The State-owned company believes the multibillion-rand 360 000 bbl/d project would contribute to the security of liquid-fuels supplies in the Southern African Development Community and usher in a cleaner-fuels era for the region. However, there is currently no distribution infrastructure linking Coega to the main hinterland markets.
“An oil product pipeline from the refinery to the Gauteng region would provide an alternative route to main demand market and would ensure supply reliability,” Seris argued.
He added that, even with the introduction of the first train, in 2020, and the second by 2025, the project would be insufficient to erase the anticipated regional product shortfall.

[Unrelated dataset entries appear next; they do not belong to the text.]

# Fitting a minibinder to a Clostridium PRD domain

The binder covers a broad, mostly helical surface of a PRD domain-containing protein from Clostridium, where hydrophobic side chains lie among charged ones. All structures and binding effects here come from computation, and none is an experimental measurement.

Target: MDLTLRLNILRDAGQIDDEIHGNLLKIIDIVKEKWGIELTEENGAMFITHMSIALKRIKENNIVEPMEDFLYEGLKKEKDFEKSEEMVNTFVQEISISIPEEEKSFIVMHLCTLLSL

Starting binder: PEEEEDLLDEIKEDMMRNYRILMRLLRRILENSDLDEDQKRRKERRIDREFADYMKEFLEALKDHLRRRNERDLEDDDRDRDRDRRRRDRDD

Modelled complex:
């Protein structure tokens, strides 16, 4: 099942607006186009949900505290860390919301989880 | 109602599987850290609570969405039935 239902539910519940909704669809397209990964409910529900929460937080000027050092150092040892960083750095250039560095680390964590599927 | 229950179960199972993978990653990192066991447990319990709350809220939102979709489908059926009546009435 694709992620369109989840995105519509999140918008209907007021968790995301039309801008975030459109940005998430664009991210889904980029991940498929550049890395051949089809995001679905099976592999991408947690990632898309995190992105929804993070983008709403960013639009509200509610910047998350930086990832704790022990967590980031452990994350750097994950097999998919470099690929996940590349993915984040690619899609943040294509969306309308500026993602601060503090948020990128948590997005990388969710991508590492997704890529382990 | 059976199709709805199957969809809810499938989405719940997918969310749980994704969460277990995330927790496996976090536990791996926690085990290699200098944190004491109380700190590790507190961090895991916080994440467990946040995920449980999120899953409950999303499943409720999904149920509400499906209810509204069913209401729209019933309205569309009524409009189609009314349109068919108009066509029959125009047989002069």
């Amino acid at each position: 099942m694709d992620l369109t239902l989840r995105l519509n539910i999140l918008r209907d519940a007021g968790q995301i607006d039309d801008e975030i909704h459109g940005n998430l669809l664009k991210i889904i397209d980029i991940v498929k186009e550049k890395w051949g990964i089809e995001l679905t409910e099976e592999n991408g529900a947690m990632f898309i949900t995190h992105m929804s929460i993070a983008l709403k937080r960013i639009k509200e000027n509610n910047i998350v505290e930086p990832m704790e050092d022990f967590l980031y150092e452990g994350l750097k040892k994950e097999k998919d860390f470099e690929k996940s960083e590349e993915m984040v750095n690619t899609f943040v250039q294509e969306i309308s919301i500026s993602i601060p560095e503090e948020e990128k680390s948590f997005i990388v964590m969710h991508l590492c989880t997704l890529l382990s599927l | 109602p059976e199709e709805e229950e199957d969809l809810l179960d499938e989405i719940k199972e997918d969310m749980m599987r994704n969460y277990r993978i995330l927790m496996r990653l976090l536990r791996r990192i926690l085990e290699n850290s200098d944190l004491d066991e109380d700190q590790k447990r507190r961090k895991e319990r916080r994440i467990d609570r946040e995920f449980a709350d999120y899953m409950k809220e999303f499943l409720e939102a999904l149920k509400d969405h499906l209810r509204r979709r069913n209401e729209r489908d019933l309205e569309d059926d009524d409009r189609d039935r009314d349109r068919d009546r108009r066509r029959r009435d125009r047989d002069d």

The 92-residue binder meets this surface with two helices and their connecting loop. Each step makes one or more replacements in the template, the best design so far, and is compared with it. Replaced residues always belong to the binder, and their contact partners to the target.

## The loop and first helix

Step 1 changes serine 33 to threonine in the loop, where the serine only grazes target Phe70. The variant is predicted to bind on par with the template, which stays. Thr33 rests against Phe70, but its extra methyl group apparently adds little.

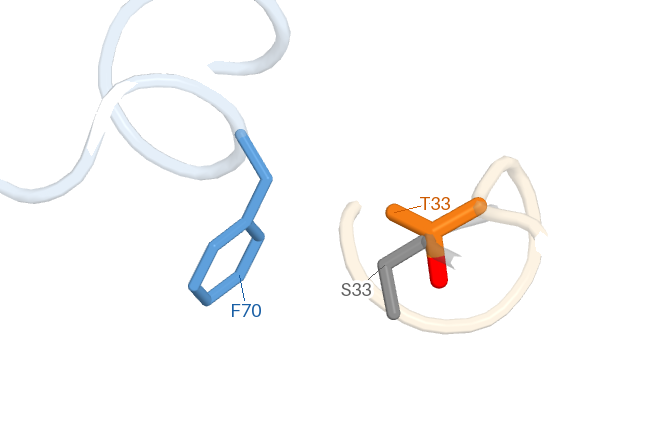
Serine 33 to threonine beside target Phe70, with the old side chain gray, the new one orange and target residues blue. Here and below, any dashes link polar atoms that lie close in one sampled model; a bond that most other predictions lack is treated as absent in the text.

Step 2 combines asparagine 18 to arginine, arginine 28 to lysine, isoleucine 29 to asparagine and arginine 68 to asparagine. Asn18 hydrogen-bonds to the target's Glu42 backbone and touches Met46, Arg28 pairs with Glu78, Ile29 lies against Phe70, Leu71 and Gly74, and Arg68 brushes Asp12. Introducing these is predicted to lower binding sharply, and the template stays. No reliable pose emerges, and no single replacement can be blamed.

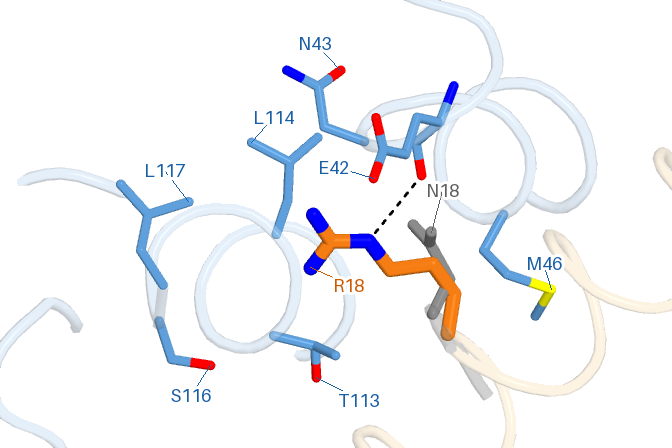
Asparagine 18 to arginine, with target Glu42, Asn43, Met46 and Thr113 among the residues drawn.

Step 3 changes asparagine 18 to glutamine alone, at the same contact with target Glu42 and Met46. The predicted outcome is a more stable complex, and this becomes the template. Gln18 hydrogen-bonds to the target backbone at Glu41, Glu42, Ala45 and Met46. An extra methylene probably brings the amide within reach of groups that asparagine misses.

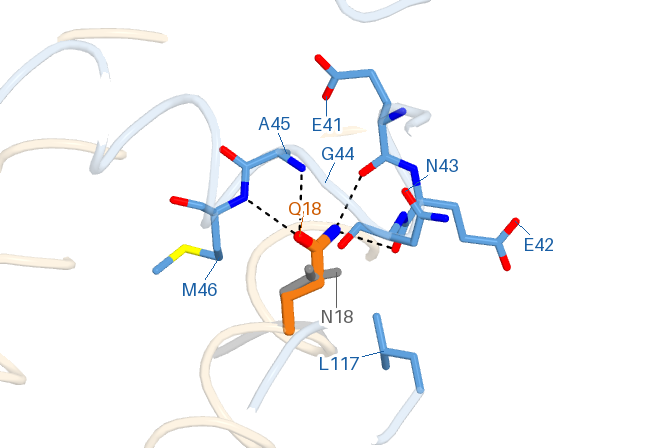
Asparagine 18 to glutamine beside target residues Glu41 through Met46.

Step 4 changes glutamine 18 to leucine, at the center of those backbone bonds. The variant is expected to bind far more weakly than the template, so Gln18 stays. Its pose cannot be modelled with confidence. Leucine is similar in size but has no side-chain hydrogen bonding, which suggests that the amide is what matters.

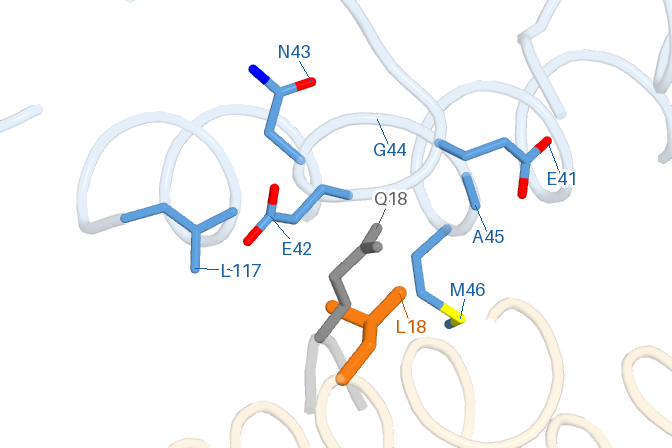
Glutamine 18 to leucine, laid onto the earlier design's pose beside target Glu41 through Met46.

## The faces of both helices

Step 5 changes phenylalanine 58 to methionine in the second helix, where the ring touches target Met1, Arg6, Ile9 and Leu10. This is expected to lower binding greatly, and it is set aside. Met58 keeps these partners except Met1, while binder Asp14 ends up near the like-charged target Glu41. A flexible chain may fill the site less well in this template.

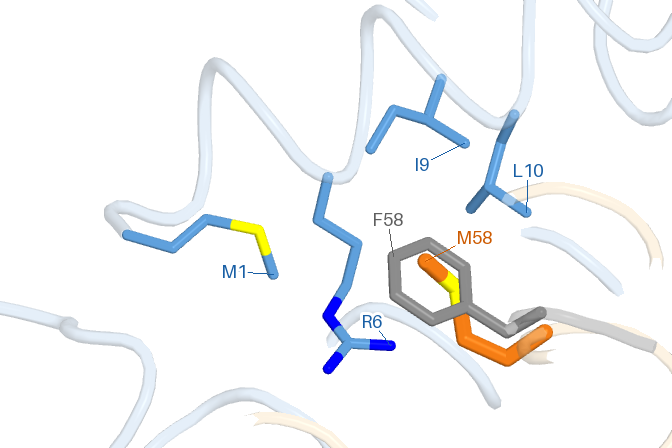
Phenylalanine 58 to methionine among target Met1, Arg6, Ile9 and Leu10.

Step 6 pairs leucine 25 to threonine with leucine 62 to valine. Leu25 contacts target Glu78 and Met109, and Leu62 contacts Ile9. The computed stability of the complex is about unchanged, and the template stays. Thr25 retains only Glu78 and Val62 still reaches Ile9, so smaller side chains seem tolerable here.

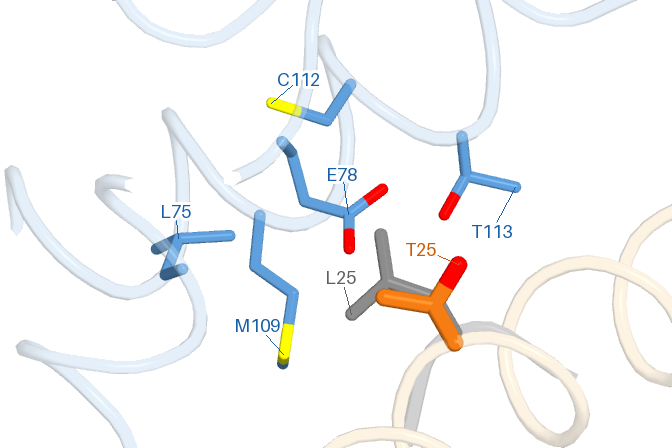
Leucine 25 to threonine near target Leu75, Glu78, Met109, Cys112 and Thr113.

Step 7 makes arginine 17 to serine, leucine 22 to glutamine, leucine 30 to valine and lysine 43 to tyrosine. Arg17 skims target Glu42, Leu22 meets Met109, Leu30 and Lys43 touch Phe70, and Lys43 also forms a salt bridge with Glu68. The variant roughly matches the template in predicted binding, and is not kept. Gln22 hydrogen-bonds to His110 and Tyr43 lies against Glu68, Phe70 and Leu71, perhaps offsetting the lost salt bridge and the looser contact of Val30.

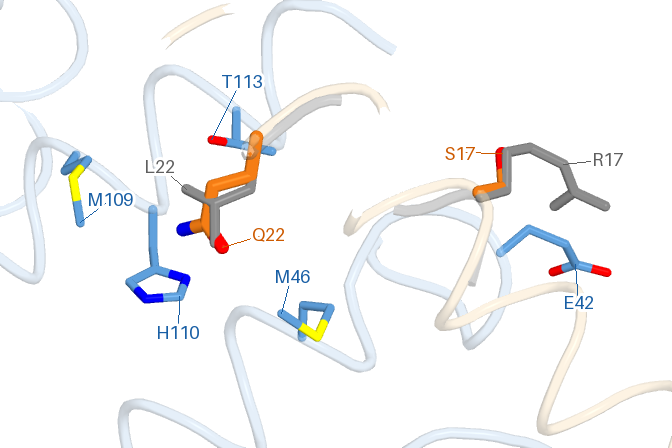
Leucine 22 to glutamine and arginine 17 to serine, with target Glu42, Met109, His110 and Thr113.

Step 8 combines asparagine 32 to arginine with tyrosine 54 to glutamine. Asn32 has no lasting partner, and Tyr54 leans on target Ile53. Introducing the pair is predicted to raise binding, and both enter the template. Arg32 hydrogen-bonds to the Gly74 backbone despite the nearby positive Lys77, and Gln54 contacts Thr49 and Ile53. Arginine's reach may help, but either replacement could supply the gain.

“A 360 000 bl/d refinery in Coega would create a short-lived surplus of middle-distillates – the BLNS-RSA region would remain short in gasoline … under this scenario, demand in the BLNS-RSA supply zone would outstrip supply from the middle of the 2020 to 2030 decade.”
Seris indicated that refinery owners in South Africa currently lacked an appetite for refining investments, but suggested that the country could further alleviate its oil product deficit by debottlenecking its existing logistics and integrating its supply chain internationally.
South Africa’s domestic refining industry was currently in a vulnerable state, as most refineries were old and lacked flexibility, while the Port of Durban was congested.
“With upcoming change in fuel specs, government needs to decide which of these options is the better route,” he argued, adding that the existing refineries required material investment to reduce operational costs and improve reliability.
Other refineries in the sub-Saharan African region also lacked scale and complexity.
The country’s fuel sector would also require significant investments to meet the emerging Clean Fuels 2 specification, with the South African Petroleum Industry Association estimating a need for industry-wide investments of about R35-billion to R40-billion.
“Getting South Africa supplied with large volumes of 10 ppm [parts per million] motor fuels could be problematic, because only a few refineries outside of Europe can make these specifications,” Seris pointed out.
Between 2004 and 2012, major oil and gas companies have been stampeding out of Africa, today only remaining in the Southern African region and Nigeria.
Seris explained that this was owing to oil companies having downsized their downstream portfolios, reducing their exposure to refining and exiting nonstrategic regions or countries.
“These stakes in African refineries have all be purchased by State interests, except for Kenya, Côte d'Ivoire and Senegal,” he noted.
He said renewed government participation in the oil and gas sector reflected rising energy nationalism.
“Moving forward, African national oil companies will gradually gain more operational and strategic autonomy from the State to make higher-level decisions."